WORK REQUIRED =
Please reproduce the data exactly, excluding any pictures it contains.

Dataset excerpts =
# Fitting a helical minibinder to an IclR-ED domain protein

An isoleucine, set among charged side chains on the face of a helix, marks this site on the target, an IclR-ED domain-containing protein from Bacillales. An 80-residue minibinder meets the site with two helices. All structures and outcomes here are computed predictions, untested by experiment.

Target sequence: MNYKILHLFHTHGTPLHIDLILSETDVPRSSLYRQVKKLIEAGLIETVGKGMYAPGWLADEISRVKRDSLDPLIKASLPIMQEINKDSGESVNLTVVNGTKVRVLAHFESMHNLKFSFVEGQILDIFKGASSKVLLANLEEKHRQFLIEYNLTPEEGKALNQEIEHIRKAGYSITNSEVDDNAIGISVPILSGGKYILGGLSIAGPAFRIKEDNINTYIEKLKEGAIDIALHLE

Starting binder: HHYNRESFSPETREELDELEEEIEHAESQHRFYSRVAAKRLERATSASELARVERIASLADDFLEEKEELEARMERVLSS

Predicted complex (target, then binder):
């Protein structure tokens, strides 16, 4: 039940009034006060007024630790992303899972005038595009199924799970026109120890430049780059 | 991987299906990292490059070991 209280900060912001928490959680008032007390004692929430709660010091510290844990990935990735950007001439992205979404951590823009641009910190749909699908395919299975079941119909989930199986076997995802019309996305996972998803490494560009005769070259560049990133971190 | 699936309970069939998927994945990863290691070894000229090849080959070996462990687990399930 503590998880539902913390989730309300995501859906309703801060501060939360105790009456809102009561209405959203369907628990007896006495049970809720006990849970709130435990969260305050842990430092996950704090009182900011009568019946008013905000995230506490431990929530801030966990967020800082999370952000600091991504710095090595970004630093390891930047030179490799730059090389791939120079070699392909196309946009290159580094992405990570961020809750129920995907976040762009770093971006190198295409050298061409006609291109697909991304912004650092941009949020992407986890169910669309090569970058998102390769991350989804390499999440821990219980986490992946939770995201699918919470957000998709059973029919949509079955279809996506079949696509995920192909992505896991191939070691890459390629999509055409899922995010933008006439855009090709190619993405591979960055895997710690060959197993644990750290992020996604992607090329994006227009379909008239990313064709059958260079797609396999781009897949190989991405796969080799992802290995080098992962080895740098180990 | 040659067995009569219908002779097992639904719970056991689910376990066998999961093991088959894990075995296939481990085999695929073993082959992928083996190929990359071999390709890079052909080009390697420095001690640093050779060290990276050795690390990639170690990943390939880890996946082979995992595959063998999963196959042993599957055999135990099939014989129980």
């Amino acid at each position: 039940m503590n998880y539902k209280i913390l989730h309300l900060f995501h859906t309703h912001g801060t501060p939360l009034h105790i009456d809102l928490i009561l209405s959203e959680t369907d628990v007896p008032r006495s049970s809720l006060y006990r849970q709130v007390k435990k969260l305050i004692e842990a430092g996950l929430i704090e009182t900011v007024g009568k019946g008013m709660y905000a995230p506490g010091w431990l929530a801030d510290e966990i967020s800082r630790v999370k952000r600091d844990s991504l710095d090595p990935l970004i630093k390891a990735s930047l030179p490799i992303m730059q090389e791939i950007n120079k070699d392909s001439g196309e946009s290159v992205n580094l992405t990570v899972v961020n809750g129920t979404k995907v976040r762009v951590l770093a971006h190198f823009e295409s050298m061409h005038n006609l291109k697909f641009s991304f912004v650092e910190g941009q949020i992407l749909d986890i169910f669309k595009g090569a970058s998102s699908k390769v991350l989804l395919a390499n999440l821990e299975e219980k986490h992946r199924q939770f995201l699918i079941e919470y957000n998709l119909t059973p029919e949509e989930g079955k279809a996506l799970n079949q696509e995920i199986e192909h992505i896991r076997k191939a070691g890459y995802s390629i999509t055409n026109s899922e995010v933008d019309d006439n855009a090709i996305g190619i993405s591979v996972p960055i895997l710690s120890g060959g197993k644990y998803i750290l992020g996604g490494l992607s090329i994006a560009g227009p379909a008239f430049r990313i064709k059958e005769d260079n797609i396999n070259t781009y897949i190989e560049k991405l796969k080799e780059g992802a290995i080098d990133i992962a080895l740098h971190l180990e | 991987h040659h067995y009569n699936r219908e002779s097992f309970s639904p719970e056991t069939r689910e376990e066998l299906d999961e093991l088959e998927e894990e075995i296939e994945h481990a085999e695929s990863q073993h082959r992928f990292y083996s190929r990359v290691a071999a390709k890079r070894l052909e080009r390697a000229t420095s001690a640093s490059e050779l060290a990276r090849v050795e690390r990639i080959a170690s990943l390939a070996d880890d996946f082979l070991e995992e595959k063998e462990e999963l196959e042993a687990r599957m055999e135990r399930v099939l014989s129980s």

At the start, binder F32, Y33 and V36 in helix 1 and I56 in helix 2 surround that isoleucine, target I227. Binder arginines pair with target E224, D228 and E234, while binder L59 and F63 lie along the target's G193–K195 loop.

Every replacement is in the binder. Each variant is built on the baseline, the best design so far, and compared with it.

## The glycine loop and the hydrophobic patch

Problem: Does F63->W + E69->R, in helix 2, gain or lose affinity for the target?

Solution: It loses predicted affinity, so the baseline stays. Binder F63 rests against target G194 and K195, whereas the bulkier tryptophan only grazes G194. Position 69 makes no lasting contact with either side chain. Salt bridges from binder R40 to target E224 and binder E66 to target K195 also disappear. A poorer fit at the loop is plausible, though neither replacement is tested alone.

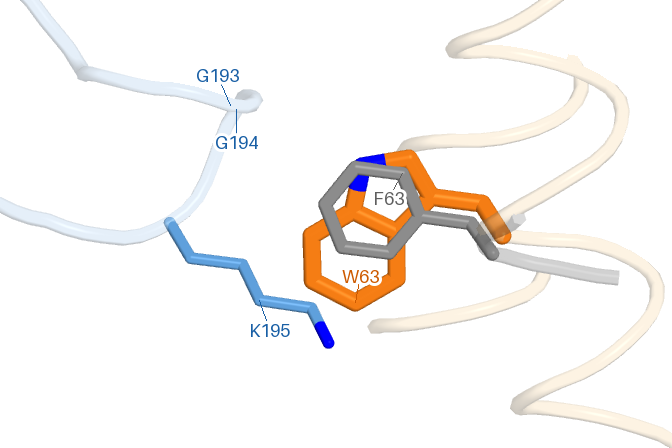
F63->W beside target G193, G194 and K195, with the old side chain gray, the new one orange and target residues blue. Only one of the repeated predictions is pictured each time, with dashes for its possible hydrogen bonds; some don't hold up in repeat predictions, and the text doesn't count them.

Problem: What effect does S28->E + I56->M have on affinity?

THE ANSWER =
# Fitting a helical minibinder to an IclR-ED domain protein

An isoleucine, set among charged side chains on the face of a helix, marks this site on the target, an IclR-ED domain-containing protein from Bacillales. An 80-residue minibinder meets the site with two helices. All structures and outcomes here are computed predictions, untested by experiment.

Target sequence: MNYKILHLFHTHGTPLHIDLILSETDVPRSSLYRQVKKLIEAGLIETVGKGMYAPGWLADEISRVKRDSLDPLIKASLPIMQEINKDSGESVNLTVVNGTKVRVLAHFESMHNLKFSFVEGQILDIFKGASSKVLLANLEEKHRQFLIEYNLTPEEGKALNQEIEHIRKAGYSITNSEVDDNAIGISVPILSGGKYILGGLSIAGPAFRIKEDNINTYIEKLKEGAIDIALHLE

Starting binder: HHYNRESFSPETREELDELEEEIEHAESQHRFYSRVAAKRLERATSASELARVERIASLADDFLEEKEELEARMERVLSS

Predicted complex (target, then binder):
């Protein structure tokens, strides 16, 4: 039940009034006060007024630790992303899972005038595009199924799970026109120890430049780059 | 991987299906990292490059070991 209280900060912001928490959680008032007390004692929430709660010091510290844990990935990735950007001439992205979404951590823009641009910190749909699908395919299975079941119909989930199986076997995802019309996305996972998803490494560009005769070259560049990133971190 | 699936309970069939998927994945990863290691070894000229090849080959070996462990687990399930 503590998880539902913390989730309300995501859906309703801060501060939360105790009456809102009561209405959203369907628990007896006495049970809720006990849970709130435990969260305050842990430092996950704090009182900011009568019946008013905000995230506490431990929530801030966990967020800082999370952000600091991504710095090595970004630093390891930047030179490799730059090389791939120079070699392909196309946009290159580094992405990570961020809750129920995907976040762009770093971006190198295409050298061409006609291109697909991304912004650092941009949020992407986890169910669309090569970058998102390769991350989804390499999440821990219980986490992946939770995201699918919470957000998709059973029919949509079955279809996506079949696509995920192909992505896991191939070691890459390629999509055409899922995010933008006439855009090709190619993405591979960055895997710690060959197993644990750290992020996604992607090329994006227009379909008239990313064709059958260079797609396999781009897949190989991405796969080799992802290995080098992962080895740098180990 | 040659067995009569219908002779097992639904719970056991689910376990066998999961093991088959894990075995296939481990085999695929073993082959992928083996190929990359071999390709890079052909080009390697420095001690640093050779060290990276050795690390990639170690990943390939880890996946082979995992595959063998999963196959042993599957055999135990099939014989129980």
């Amino acid at each position: 039940m503590n998880y539902k209280i913390l989730h309300l900060f995501h859906t309703h912001g801060t501060p939360l009034h105790i009456d809102l928490i009561l209405s959203e959680t369907d628990v007896p008032r006495s049970s809720l006060y006990r849970q709130v007390k435990k969260l305050i004692e842990a430092g996950l929430i704090e009182t900011v007024g009568k019946g008013m709660y905000a995230p506490g010091w431990l929530a801030d510290e966990i967020s800082r630790v999370k952000r600091d844990s991504l710095d090595p990935l970004i630093k390891a990735s930047l030179p490799i992303m730059q090389e791939i950007n120079k070699d392909s001439g196309e946009s290159v992205n580094l992405t990570v899972v961020n809750g129920t979404k995907v976040r762009v951590l770093a971006h190198f823009e295409s050298m061409h005038n006609l291109k697909f641009s991304f912004v650092e910190g941009q949020i992407l749909d986890i169910f669309k595009g090569a970058s998102s699908k390769v991350l989804l395919a390499n999440l821990e299975e219980k986490h992946r199924q939770f995201l699918i079941e919470y957000n998709l119909t059973p029919e949509e989930g079955k279809a996506l799970n079949q696509e995920i199986e192909h992505i896991r076997k191939a070691g890459y995802s390629i999509t055409n026109s899922e995010v933008d019309d006439n855009a090709i996305g190619i993405s591979v996972p960055i895997l710690s120890g060959g197993k644990y998803i750290l992020g996604g490494l992607s090329i994006a560009g227009p379909a008239f430049r990313i064709k059958e005769d260079n797609i396999n070259t781009y897949i190989e560049k991405l796969k080799e780059g992802a290995i080098d990133i992962a080895l740098h971190l180990e | 991987h040659h067995y009569n699936r219908e002779s097992f309970s639904p719970e056991t069939r689910e376990e066998l299906d999961e093991l088959e998927e894990e075995i296939e994945h481990a085999e695929s990863q073993h082959r992928f990292y083996s190929r990359v290691a071999a390709k890079r070894l052909e080009r390697a000229t420095s001690a640093s490059e050779l060290a990276r090849v050795e690390r990639i080959a170690s990943l390939a070996d880890d996946f082979l070991e995992e595959k063998e462990e999963l196959e042993a687990r599957m055999e135990r399930v099939l014989s129980s």

At the start, binder F32, Y33 and V36 in helix 1 and I56 in helix 2 surround that isoleucine, target I227. Binder arginines pair with target E224, D228 and E234, while binder L59 and F63 lie along the target's G193–K195 loop.

Every replacement is in the binder. Each variant is built on the baseline, the best design so far, and compared with it.

## The glycine loop and the hydrophobic patch

Problem: Does F63->W + E69->R, in helix 2, gain or lose affinity for the target?

Solution: It loses predicted affinity, so the baseline stays. Binder F63 rests against target G194 and K195, whereas the bulkier tryptophan only grazes G194. Position 69 makes no lasting contact with either side chain. Salt bridges from binder R40 to target E224 and binder E66 to target K195 also disappear. A poorer fit at the loop is plausible, though neither replacement is tested alone.

F63->W beside target G193, G194 and K195, with the old side chain gray, the new one orange and target residues blue. Only one of the repeated predictions is pictured each time, with dashes for its possible hydrogen bonds; some don't hold up in repeat predictions, and the text doesn't count them.

Problem: What effect does S28->E + I56->M have on affinity?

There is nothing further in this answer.